Aaramta (Lebanon) (AFP) - Lebanon's Hezbollah movement simulated cross-border raids into Israel Sunday in a show of its military might, using live ammunition and an attack drone, AFP correspondents said.
Around 200 Hezbollah fighters took part in the raids, part of large-scale military exercise in Aaramta, around 20 kilometres (12 miles) north of the Israeli border.
Dozens of journalists were invited to the event which took place ahead of the anniversary next week of Israel's withdrawal from southern Lebanon in 2000.
One simulated raid involved a drone attack against a target inside Israel, while in another, fighters attacked vehicles across a mock border, retrieved a dummy's body from one of the cars and whisked it back across the "frontier".
Snipers shot at targets adorned with the Star of David while other fighters jumped through flaming hoops, during the largest demonstration of the group's military muscle in years in southern Lebanon.

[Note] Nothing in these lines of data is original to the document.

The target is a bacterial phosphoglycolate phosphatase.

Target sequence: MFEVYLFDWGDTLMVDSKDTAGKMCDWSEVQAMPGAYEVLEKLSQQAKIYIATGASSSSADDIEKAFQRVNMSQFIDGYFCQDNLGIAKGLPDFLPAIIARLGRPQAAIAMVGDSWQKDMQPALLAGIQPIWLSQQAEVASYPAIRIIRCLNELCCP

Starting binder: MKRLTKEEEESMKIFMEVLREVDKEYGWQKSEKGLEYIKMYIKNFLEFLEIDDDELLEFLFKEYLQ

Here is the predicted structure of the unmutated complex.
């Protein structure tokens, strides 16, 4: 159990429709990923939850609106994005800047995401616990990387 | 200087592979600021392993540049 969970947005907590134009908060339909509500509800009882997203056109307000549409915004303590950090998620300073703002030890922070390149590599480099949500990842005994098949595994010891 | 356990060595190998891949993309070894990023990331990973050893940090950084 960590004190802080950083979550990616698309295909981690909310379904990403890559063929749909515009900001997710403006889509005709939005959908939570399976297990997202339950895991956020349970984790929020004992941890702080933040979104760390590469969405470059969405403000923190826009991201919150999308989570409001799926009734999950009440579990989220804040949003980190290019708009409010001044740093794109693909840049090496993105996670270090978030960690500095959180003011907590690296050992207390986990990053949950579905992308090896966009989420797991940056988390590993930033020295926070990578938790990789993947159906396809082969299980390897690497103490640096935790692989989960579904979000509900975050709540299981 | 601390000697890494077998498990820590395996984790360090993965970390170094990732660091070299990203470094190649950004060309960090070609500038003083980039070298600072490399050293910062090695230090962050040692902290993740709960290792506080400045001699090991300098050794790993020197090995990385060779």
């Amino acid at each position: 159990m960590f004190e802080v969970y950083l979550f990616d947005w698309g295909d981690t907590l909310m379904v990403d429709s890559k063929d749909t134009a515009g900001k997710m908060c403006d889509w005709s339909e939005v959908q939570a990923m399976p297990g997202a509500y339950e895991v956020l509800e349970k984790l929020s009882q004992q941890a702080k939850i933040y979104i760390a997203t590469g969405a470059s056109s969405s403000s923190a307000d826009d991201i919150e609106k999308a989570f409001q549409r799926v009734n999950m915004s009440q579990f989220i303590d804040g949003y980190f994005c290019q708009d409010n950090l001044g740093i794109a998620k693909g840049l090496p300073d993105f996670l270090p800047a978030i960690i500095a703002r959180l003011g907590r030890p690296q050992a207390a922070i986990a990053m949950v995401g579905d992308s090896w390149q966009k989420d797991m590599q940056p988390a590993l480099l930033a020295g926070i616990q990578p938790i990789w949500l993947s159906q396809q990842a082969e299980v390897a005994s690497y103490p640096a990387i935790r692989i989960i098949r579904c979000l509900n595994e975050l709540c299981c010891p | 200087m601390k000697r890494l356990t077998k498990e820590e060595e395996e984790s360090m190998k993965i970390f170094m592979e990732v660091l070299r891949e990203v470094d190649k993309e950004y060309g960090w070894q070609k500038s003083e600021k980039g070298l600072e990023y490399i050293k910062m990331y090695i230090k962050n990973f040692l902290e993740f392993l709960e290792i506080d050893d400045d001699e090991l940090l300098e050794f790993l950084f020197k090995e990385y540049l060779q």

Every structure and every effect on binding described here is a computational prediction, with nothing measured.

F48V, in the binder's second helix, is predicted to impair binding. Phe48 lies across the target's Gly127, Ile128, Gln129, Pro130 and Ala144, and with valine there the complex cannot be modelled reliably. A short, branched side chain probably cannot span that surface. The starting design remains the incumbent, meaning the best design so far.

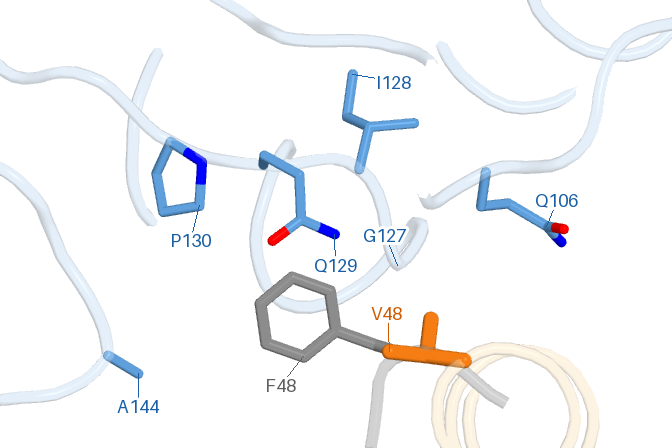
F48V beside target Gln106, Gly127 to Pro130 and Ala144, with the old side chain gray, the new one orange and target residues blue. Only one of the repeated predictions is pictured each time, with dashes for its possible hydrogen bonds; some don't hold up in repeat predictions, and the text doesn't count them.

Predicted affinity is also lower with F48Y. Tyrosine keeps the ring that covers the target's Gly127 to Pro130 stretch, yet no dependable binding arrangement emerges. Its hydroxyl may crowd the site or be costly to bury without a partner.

Hezbollah also put on display heavy and light arms, including anti-aircraft weapons and rocket launchers as well as rocket-propelled grenades.
"If some people in the Zionist entity (Israel) dream of doing something foolish...we will rain down our precision missiles and all the weapons at our disposal," senior Hezbollah official Hashem Safieddine said at the event.
Hezbollah, founded in 1982 to fight Israeli occupation of southern Lebanon, is Iran's main regional proxy.
Considered a "terrorist" organisation by many Western governments, the Shiite militant group is the only Lebanese faction that kept its weapons after the end of the country's 1975-1990 civil war.
It now has an arsenal that some say rivals that of the national army, justifying this by emphasising its role of "resistance" against the Israeli enemy.
Israel and Hezbollah fought a devastating war in 2006 after the group captured two Israeli soldiers.
The United Nations Interim Force in Lebanon (UNIFIL) acts as a buffer between Lebanon and Israel, and operates in the south near the border, a Hezbollah stronghold.
UNIFIL was set up in 1978 to monitor the withdrawal of Israeli forces after they invaded Lebanon in reprisal for a Palestinian attack.
The two countries remain technically at war and the border remains the scene of sporadic skirmishes.
Hezbollah is also a key ally of Syrian President Bashar al-Assad's regime and has officially been fighting alongside his forces since 2013.